Future trials should prospectively define what constitutes clinically adequate axial control. This may include age-adjusted axial growth targets, predefined physiological growth corridors, time-to-treatment-failure designs, or responder definitions based on axial growth rather than refraction alone.

Such studies should include standardized axial-length protocols, sufficient follow-up beyond two years, treatment cessation phases, adherence assessment, and stratification by baseline risk. They should also compare dosing strategies, including lower-dose initiation with escalation versus 0.05% initiation with tolerability-guided de-escalation.

This would not replace conventional endpoints. It would make them more clinically interpretable. The aim is to understand not only whether atropine changes the average trial result, but whether it changes the developmental trajectory of the individual child.

Conclusion

Low-dose atropine has earned its place in myopia management, but it should not become a substitute for biological judgement. Ryjunea® provides an authorized 0.01% atropine option for defined pediatric patients with progressive myopia, and that is a real regulatory advance.
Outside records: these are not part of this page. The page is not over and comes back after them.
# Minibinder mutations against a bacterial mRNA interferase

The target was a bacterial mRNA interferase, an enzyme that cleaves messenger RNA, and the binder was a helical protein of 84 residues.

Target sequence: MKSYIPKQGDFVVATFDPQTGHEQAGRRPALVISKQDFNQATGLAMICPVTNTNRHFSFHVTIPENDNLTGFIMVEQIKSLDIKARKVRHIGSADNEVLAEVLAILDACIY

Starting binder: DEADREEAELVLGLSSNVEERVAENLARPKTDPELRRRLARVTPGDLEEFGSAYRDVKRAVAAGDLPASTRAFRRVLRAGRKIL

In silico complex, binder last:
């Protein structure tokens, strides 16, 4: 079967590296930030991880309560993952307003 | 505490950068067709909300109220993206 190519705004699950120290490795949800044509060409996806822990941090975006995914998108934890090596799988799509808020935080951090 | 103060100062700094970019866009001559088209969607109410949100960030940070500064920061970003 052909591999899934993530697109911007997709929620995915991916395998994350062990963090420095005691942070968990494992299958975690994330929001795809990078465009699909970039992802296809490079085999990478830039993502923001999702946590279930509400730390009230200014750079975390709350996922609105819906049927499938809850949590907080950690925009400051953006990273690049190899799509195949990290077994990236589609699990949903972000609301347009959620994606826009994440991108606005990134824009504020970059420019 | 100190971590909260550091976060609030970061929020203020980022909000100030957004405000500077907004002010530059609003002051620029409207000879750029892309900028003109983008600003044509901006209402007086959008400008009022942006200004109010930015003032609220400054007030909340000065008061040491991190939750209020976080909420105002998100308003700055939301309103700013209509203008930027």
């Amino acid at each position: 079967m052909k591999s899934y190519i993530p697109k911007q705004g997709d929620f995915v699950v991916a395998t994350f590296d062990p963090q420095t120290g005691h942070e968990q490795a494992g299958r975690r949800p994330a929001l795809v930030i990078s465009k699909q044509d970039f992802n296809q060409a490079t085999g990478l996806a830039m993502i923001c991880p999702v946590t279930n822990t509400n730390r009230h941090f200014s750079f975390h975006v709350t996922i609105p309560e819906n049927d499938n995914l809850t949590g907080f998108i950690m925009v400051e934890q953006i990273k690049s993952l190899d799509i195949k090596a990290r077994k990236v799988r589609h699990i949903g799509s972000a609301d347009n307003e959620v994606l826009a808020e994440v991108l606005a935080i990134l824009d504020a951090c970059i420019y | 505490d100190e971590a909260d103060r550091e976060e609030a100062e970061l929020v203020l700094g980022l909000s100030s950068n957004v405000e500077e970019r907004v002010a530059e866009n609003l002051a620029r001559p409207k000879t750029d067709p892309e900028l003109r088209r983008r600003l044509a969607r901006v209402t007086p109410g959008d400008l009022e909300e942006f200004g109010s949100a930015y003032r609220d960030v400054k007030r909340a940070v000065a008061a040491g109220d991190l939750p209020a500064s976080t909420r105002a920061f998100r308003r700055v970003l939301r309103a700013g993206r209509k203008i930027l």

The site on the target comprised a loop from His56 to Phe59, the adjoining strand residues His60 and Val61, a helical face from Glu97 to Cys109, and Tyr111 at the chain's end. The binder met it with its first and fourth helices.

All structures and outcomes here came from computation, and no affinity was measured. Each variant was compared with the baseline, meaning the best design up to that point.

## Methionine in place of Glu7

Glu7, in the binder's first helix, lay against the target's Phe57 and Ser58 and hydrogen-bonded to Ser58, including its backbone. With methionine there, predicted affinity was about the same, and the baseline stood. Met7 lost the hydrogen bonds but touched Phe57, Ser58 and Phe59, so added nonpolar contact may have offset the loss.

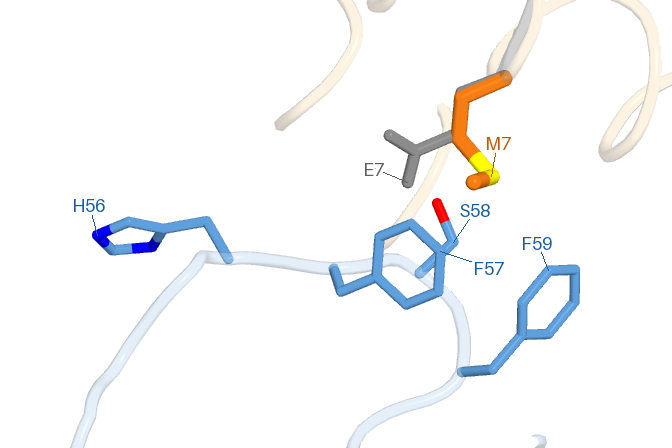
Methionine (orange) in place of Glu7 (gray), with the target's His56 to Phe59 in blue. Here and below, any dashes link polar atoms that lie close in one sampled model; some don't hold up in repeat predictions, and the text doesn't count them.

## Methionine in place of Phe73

The available studies point in different directions: effects are real in some settings, modest or inconsistent in others, and not always equally persuasive for refraction and axial length. In children for whom pharmacological treatment is indicated, a pragmatic strategy is to start with a biologically effective concentration such as 0.05%, assess tolerability early, and reduce the dose if necessary. Future studies should test whether such a tolerability-guided de-escalation strategy achieves better axial-growth control than starting low and escalating late.